One of my favourite organizational psychologists, Dr. Adam Grant tackles this topic in Season 2, Episode 2 of his WorkLife Podcast.
He notes that in many workplaces, competition is inevitable since we work closely with people and at times, you’ll want to beat or surpass a particular coworker. So, “become friends with your rivals,” advises Dr. Grant.
A rival is the person we consistently compare ourselves to, and that person can be an excellent source of motivation. Whether it’s to try to outperform colleagues to gain access to preferred files, clients and opportunities or applying to competitive selection processes to “earn” our promotion. Usually, there’s only one person who can “win” the job, file or client. A rival could also be our counterpart at our company’s main competitor. In either case, our rival is the person we consistently compare ourselves to and compete against.
There have been famous rivalries throughout history for which competition made them both better: John Lennon vs. Paul McCartney, Chris Evert vs. Martina Navratilova, or, more recently, Venus vs. Serena Williams.
Dr. Gavin Kilduff is an NYU management professor who is also an expert on rivalry, and he joined Adam Grant to talk about rivalry. According to Dr. Kilduff, the presence of a rival can create energy:
“When you’re competing against a rival, your body actually responds differently… People coming face to face against a rival exhibited a spike in their physiological arousal, so their heart rate specifically went up—and that extra excitement physiologically predicted greater risk taking.”
The Joy of Cut-Throat Cooperation
When we experience this big physiological surge, it may inspire risk-taking. At work, this bigger appetite for risk-taking might lead to a bold idea or an innovative approach or direction. Then again, it could also take you down a noxious path that involves insidious and destructive workplace jealousy.
In any workplace rivalry, there are opportunities to compete and cooperate. Both are possible, but based on research cited in the podcast, the order in which they happen is key.
When two people start out as competitors and then try to cooperate, they engage in something called cut-throat cooperation. On the other hand, when two people start out as collaborators who have a cooperative relationship that transitions into a competition, they develop a supportive and friendly rivalry. They tried to beat each other, but not to undermine each other.”
So what does this mean for the ideal work environment? What perspectives and approaches should we emulate to foster healthy workplace rivalry instead of toxic workplace jealousy?
Common Ground – Start by focusing on your common ground and your shared identity as employees with a common mandate within an organization:
“Psychologists find that rivals become allies when they form a common identity that transcends their differences. Instead of competing against other individuals, you see yourself as part of a group that’s working together to achieve larger goals.”
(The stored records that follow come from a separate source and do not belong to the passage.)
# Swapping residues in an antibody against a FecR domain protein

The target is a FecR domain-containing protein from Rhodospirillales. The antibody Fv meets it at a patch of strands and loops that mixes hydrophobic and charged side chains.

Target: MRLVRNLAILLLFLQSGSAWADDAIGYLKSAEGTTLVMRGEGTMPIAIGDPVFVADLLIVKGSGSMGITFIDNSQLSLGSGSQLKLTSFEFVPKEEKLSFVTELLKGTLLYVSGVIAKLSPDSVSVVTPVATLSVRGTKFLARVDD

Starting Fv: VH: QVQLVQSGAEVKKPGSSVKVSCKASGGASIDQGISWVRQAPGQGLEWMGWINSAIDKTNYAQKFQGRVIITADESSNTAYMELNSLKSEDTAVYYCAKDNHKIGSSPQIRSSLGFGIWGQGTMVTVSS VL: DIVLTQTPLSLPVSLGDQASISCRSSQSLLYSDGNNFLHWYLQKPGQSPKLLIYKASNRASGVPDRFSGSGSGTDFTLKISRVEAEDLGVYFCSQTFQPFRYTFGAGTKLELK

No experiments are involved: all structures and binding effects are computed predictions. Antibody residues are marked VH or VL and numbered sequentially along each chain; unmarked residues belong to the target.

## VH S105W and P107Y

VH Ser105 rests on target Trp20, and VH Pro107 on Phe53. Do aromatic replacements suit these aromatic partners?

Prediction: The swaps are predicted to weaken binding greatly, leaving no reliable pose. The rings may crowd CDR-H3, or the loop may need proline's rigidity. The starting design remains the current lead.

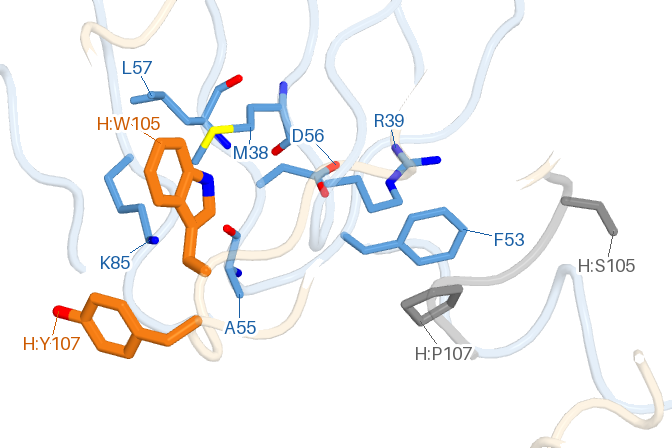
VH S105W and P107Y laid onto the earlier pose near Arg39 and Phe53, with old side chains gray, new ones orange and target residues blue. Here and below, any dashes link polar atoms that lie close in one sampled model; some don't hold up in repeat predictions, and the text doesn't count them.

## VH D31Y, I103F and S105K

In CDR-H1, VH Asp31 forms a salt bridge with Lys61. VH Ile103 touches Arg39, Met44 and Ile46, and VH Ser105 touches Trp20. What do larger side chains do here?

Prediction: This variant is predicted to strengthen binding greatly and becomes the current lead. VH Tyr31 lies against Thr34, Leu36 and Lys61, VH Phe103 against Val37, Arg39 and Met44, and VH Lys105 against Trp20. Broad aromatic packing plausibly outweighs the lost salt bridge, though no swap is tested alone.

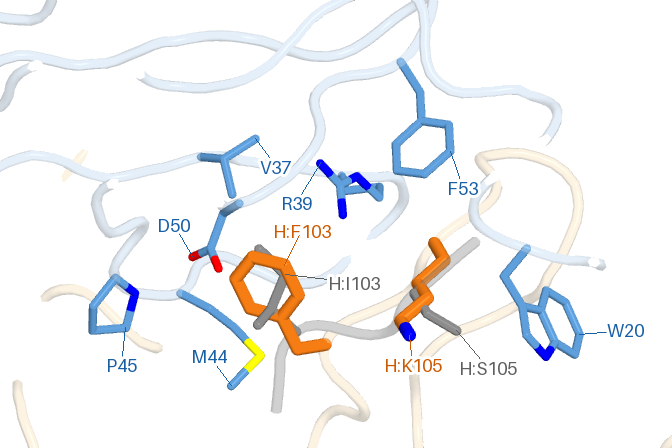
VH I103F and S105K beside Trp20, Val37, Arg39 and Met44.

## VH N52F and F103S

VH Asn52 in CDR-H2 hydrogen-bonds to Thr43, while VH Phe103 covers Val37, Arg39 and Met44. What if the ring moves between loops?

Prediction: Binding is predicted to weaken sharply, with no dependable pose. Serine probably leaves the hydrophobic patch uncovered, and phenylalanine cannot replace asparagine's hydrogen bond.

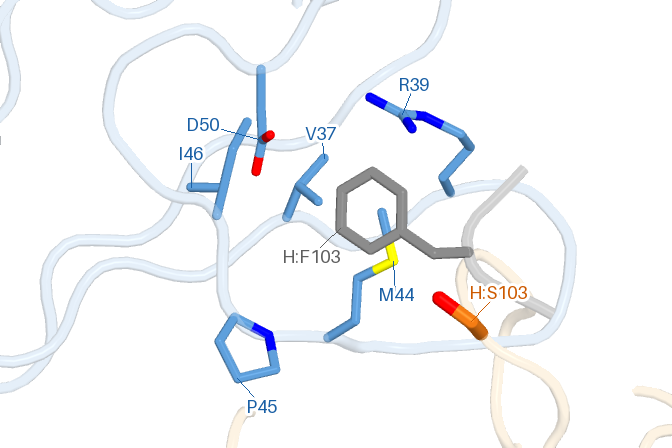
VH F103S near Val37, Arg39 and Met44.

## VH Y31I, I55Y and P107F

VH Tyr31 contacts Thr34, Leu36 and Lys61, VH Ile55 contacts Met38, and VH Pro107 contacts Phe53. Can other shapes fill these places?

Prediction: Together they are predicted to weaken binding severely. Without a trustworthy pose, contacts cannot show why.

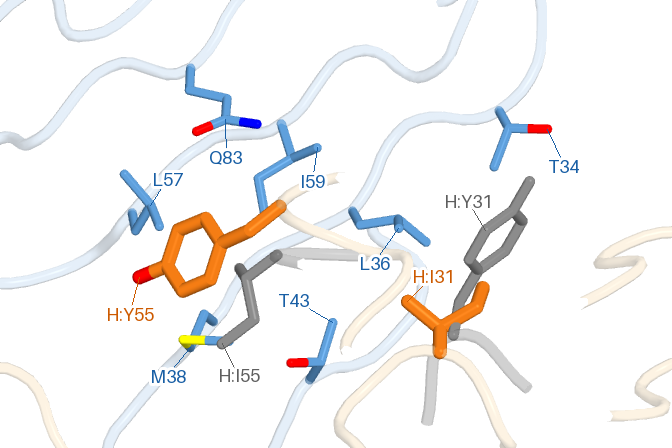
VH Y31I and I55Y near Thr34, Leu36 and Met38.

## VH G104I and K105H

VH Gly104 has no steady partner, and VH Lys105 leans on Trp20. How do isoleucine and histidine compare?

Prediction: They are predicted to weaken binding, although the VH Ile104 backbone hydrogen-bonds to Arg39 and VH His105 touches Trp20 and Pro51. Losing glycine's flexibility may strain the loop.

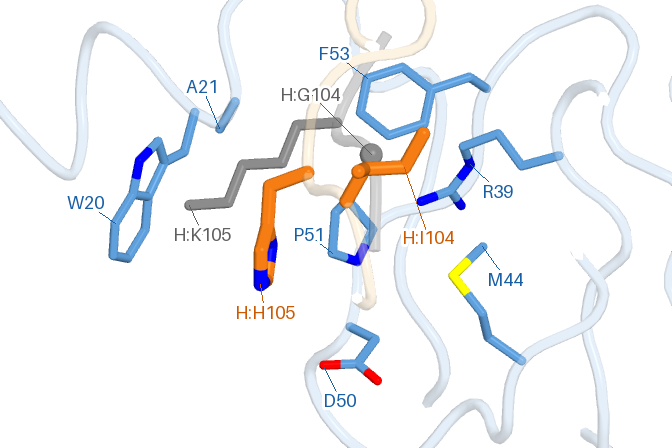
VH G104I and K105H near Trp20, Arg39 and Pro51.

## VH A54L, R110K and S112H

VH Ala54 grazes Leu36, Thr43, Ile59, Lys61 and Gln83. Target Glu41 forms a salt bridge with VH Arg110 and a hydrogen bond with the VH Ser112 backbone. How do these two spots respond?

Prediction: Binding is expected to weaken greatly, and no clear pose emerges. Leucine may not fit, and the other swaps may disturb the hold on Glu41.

This is part of why effective team building and developing collegial relationships are so important at work.
Focus on supportive rivalries where you and your workplace rival are working toward something larger and more meaningful than your individual success
Respect – With new colleagues, focus on the fact that you’re both on the same team and identify things that you respect about them.
Try to appreciate and respect your colleagues’ contributions. With regard to respect, the podcast episode highlights two versions. The first and most important type is “owed respect,” which is built on the belief that each of us deserves basic dignity as a human being. Ideally, this is modelled throughout the workplace to encourage a good organizational climate. When a work environment is rife with negative bias, discrimination, and “othering,” all of those counter-productive behaviours undermine the targeted person’s basic dignity.
The second type is “earned respect,” when someone is valued for their performance or contribution. This, too, can be diminished when someone’s performance is “discounted” or treated as less meaningful because of their identity as a racialized person, a differently abled person, or someone who is tokenized.
Ambivalence is OK
Get more comfortable with mixed emotions. Try to outperform your rivals and also celebrate their successes too, just as you would during family charades or dominos.
Thankfully, it’s only a small minority of people who truly thrive on ruthless competition where the “loser” is destroyed. With the right intention, workplace rivalry can help bring out the best in colleagues without anyone being cheated or undermined, or otherwise ruined.